■ Provided material
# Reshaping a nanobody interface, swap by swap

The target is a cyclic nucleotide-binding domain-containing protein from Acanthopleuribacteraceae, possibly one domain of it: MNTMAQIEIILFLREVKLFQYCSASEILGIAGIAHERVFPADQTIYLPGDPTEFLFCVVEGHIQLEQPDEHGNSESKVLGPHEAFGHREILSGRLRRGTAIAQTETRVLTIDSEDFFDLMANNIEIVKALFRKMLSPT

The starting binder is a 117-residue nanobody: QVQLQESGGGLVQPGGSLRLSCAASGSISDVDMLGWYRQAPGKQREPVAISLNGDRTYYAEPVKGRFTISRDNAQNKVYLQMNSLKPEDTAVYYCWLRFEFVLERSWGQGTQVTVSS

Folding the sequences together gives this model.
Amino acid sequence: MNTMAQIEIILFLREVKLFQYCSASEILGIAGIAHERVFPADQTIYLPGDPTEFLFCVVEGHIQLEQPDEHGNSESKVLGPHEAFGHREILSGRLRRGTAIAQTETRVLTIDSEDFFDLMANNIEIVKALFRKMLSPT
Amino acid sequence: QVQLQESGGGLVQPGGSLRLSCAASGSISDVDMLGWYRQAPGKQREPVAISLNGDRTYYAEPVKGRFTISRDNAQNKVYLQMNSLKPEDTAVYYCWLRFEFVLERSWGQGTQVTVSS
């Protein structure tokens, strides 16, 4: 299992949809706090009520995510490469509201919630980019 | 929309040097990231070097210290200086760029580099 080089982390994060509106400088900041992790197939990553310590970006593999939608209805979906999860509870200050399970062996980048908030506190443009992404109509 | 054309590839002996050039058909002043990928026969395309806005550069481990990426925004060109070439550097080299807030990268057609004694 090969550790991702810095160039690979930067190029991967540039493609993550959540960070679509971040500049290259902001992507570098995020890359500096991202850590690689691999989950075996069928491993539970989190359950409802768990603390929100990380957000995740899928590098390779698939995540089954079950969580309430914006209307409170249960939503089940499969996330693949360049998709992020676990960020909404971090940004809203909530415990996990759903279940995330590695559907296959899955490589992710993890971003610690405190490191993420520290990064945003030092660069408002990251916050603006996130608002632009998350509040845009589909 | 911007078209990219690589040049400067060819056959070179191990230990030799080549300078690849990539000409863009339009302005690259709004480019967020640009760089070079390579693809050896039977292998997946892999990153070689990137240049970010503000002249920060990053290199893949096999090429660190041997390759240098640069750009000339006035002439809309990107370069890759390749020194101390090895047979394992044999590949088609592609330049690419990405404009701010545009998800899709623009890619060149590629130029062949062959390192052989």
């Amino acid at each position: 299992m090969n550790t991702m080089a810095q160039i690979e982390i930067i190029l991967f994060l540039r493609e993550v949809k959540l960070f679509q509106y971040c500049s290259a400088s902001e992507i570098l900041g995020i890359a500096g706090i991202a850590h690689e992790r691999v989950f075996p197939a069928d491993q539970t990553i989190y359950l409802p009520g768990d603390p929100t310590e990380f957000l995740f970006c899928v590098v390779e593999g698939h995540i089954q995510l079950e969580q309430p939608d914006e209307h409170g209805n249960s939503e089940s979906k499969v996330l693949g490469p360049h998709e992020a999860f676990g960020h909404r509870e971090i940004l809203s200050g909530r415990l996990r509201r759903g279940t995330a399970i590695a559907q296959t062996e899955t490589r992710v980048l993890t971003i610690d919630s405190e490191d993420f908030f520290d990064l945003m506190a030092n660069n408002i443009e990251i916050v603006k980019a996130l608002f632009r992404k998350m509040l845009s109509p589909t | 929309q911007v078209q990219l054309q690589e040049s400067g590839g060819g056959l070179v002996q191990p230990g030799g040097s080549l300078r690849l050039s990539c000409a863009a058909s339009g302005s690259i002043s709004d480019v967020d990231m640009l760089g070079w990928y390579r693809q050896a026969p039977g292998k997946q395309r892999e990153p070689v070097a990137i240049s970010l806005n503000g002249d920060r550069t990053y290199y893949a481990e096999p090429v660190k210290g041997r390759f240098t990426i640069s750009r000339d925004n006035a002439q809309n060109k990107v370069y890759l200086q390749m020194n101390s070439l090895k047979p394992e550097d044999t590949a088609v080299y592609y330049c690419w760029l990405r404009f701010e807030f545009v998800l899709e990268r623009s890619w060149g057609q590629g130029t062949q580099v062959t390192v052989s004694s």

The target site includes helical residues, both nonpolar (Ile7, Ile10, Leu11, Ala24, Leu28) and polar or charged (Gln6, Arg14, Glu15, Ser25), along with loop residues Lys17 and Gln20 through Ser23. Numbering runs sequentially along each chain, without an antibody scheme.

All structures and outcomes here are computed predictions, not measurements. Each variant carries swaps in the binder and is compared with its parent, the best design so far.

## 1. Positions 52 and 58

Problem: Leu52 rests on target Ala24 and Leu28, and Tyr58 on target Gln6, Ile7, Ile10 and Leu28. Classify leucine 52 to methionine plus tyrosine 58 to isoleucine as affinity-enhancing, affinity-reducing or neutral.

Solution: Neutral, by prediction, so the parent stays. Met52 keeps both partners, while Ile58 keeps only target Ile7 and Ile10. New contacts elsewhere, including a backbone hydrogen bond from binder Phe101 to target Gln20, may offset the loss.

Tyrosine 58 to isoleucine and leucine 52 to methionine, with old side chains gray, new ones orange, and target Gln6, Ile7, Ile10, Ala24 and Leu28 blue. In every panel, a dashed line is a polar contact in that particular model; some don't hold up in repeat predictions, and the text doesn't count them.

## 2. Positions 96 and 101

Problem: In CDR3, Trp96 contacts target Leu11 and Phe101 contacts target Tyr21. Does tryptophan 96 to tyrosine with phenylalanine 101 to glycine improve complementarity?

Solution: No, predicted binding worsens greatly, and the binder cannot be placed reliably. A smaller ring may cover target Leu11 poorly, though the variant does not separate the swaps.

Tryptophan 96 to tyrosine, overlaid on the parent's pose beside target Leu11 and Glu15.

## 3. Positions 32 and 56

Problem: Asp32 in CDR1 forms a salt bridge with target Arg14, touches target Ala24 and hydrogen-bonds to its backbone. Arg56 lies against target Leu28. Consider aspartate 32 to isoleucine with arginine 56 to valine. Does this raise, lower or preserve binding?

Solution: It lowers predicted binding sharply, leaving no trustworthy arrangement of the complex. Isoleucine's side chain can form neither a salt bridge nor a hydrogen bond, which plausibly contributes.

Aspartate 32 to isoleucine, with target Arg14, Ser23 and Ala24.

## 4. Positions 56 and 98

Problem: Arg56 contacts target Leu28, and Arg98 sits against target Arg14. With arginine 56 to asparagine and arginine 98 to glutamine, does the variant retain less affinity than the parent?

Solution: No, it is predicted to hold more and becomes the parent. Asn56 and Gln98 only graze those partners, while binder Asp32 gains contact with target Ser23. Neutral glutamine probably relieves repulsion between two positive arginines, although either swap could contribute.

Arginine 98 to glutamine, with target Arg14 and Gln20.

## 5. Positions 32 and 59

■ What is needed
Your job is to write out the data exactly as it stands.

■ Finished exercise
# Reshaping a nanobody interface, swap by swap

The target is a cyclic nucleotide-binding domain-containing protein from Acanthopleuribacteraceae, possibly one domain of it: MNTMAQIEIILFLREVKLFQYCSASEILGIAGIAHERVFPADQTIYLPGDPTEFLFCVVEGHIQLEQPDEHGNSESKVLGPHEAFGHREILSGRLRRGTAIAQTETRVLTIDSEDFFDLMANNIEIVKALFRKMLSPT

The starting binder is a 117-residue nanobody: QVQLQESGGGLVQPGGSLRLSCAASGSISDVDMLGWYRQAPGKQREPVAISLNGDRTYYAEPVKGRFTISRDNAQNKVYLQMNSLKPEDTAVYYCWLRFEFVLERSWGQGTQVTVSS

Folding the sequences together gives this model.
Amino acid sequence: MNTMAQIEIILFLREVKLFQYCSASEILGIAGIAHERVFPADQTIYLPGDPTEFLFCVVEGHIQLEQPDEHGNSESKVLGPHEAFGHREILSGRLRRGTAIAQTETRVLTIDSEDFFDLMANNIEIVKALFRKMLSPT
Amino acid sequence: QVQLQESGGGLVQPGGSLRLSCAASGSISDVDMLGWYRQAPGKQREPVAISLNGDRTYYAEPVKGRFTISRDNAQNKVYLQMNSLKPEDTAVYYCWLRFEFVLERSWGQGTQVTVSS
């Protein structure tokens, strides 16, 4: 299992949809706090009520995510490469509201919630980019 | 929309040097990231070097210290200086760029580099 080089982390994060509106400088900041992790197939990553310590970006593999939608209805979906999860509870200050399970062996980048908030506190443009992404109509 | 054309590839002996050039058909002043990928026969395309806005550069481990990426925004060109070439550097080299807030990268057609004694 090969550790991702810095160039690979930067190029991967540039493609993550959540960070679509971040500049290259902001992507570098995020890359500096991202850590690689691999989950075996069928491993539970989190359950409802768990603390929100990380957000995740899928590098390779698939995540089954079950969580309430914006209307409170249960939503089940499969996330693949360049998709992020676990960020909404971090940004809203909530415990996990759903279940995330590695559907296959899955490589992710993890971003610690405190490191993420520290990064945003030092660069408002990251916050603006996130608002632009998350509040845009589909 | 911007078209990219690589040049400067060819056959070179191990230990030799080549300078690849990539000409863009339009302005690259709004480019967020640009760089070079390579693809050896039977292998997946892999990153070689990137240049970010503000002249920060990053290199893949096999090429660190041997390759240098640069750009000339006035002439809309990107370069890759390749020194101390090895047979394992044999590949088609592609330049690419990405404009701010545009998800899709623009890619060149590629130029062949062959390192052989």
């Amino acid at each position: 299992m090969n550790t991702m080089a810095q160039i690979e982390i930067i190029l991967f994060l540039r493609e993550v949809k959540l960070f679509q509106y971040c500049s290259a400088s902001e992507i570098l900041g995020i890359a500096g706090i991202a850590h690689e992790r691999v989950f075996p197939a069928d491993q539970t990553i989190y359950l409802p009520g768990d603390p929100t310590e990380f957000l995740f970006c899928v590098v390779e593999g698939h995540i089954q995510l079950e969580q309430p939608d914006e209307h409170g209805n249960s939503e089940s979906k499969v996330l693949g490469p360049h998709e992020a999860f676990g960020h909404r509870e971090i940004l809203s200050g909530r415990l996990r509201r759903g279940t995330a399970i590695a559907q296959t062996e899955t490589r992710v980048l993890t971003i610690d919630s405190e490191d993420f908030f520290d990064l945003m506190a030092n660069n408002i443009e990251i916050v603006k980019a996130l608002f632009r992404k998350m509040l845009s109509p589909t | 929309q911007v078209q990219l054309q690589e040049s400067g590839g060819g056959l070179v002996q191990p230990g030799g040097s080549l300078r690849l050039s990539c000409a863009a058909s339009g302005s690259i002043s709004d480019v967020d990231m640009l760089g070079w990928y390579r693809q050896a026969p039977g292998k997946q395309r892999e990153p070689v070097a990137i240049s970010l806005n503000g002249d920060r550069t990053y290199y893949a481990e096999p090429v660190k210290g041997r390759f240098t990426i640069s750009r000339d925004n006035a002439q809309n060109k990107v370069y890759l200086q390749m020194n101390s070439l090895k047979p394992e550097d044999t590949a088609v080299y592609y330049c690419w760029l990405r404009f701010e807030f545009v998800l899709e990268r623009s890619w060149g057609q590629g130029t062949q580099v062959t390192v052989s004694s």

The target site includes helical residues, both nonpolar (Ile7, Ile10, Leu11, Ala24, Leu28) and polar or charged (Gln6, Arg14, Glu15, Ser25), along with loop residues Lys17 and Gln20 through Ser23. Numbering runs sequentially along each chain, without an antibody scheme.

All structures and outcomes here are computed predictions, not measurements. Each variant carries swaps in the binder and is compared with its parent, the best design so far.

## 1. Positions 52 and 58

Problem: Leu52 rests on target Ala24 and Leu28, and Tyr58 on target Gln6, Ile7, Ile10 and Leu28. Classify leucine 52 to methionine plus tyrosine 58 to isoleucine as affinity-enhancing, affinity-reducing or neutral.

Solution: Neutral, by prediction, so the parent stays. Met52 keeps both partners, while Ile58 keeps only target Ile7 and Ile10. New contacts elsewhere, including a backbone hydrogen bond from binder Phe101 to target Gln20, may offset the loss.

Tyrosine 58 to isoleucine and leucine 52 to methionine, with old side chains gray, new ones orange, and target Gln6, Ile7, Ile10, Ala24 and Leu28 blue. In every panel, a dashed line is a polar contact in that particular model; some don't hold up in repeat predictions, and the text doesn't count them.

## 2. Positions 96 and 101

Problem: In CDR3, Trp96 contacts target Leu11 and Phe101 contacts target Tyr21. Does tryptophan 96 to tyrosine with phenylalanine 101 to glycine improve complementarity?

Solution: No, predicted binding worsens greatly, and the binder cannot be placed reliably. A smaller ring may cover target Leu11 poorly, though the variant does not separate the swaps.

Tryptophan 96 to tyrosine, overlaid on the parent's pose beside target Leu11 and Glu15.

## 3. Positions 32 and 56

Problem: Asp32 in CDR1 forms a salt bridge with target Arg14, touches target Ala24 and hydrogen-bonds to its backbone. Arg56 lies against target Leu28. Consider aspartate 32 to isoleucine with arginine 56 to valine. Does this raise, lower or preserve binding?

Solution: It lowers predicted binding sharply, leaving no trustworthy arrangement of the complex. Isoleucine's side chain can form neither a salt bridge nor a hydrogen bond, which plausibly contributes.

Aspartate 32 to isoleucine, with target Arg14, Ser23 and Ala24.

## 4. Positions 56 and 98

Problem: Arg56 contacts target Leu28, and Arg98 sits against target Arg14. With arginine 56 to asparagine and arginine 98 to glutamine, does the variant retain less affinity than the parent?

Solution: No, it is predicted to hold more and becomes the parent. Asn56 and Gln98 only graze those partners, while binder Asp32 gains contact with target Ser23. Neutral glutamine probably relieves repulsion between two positive arginines, although either swap could contribute.

Arginine 98 to glutamine, with target Arg14 and Gln20.

## 5. Positions 32 and 59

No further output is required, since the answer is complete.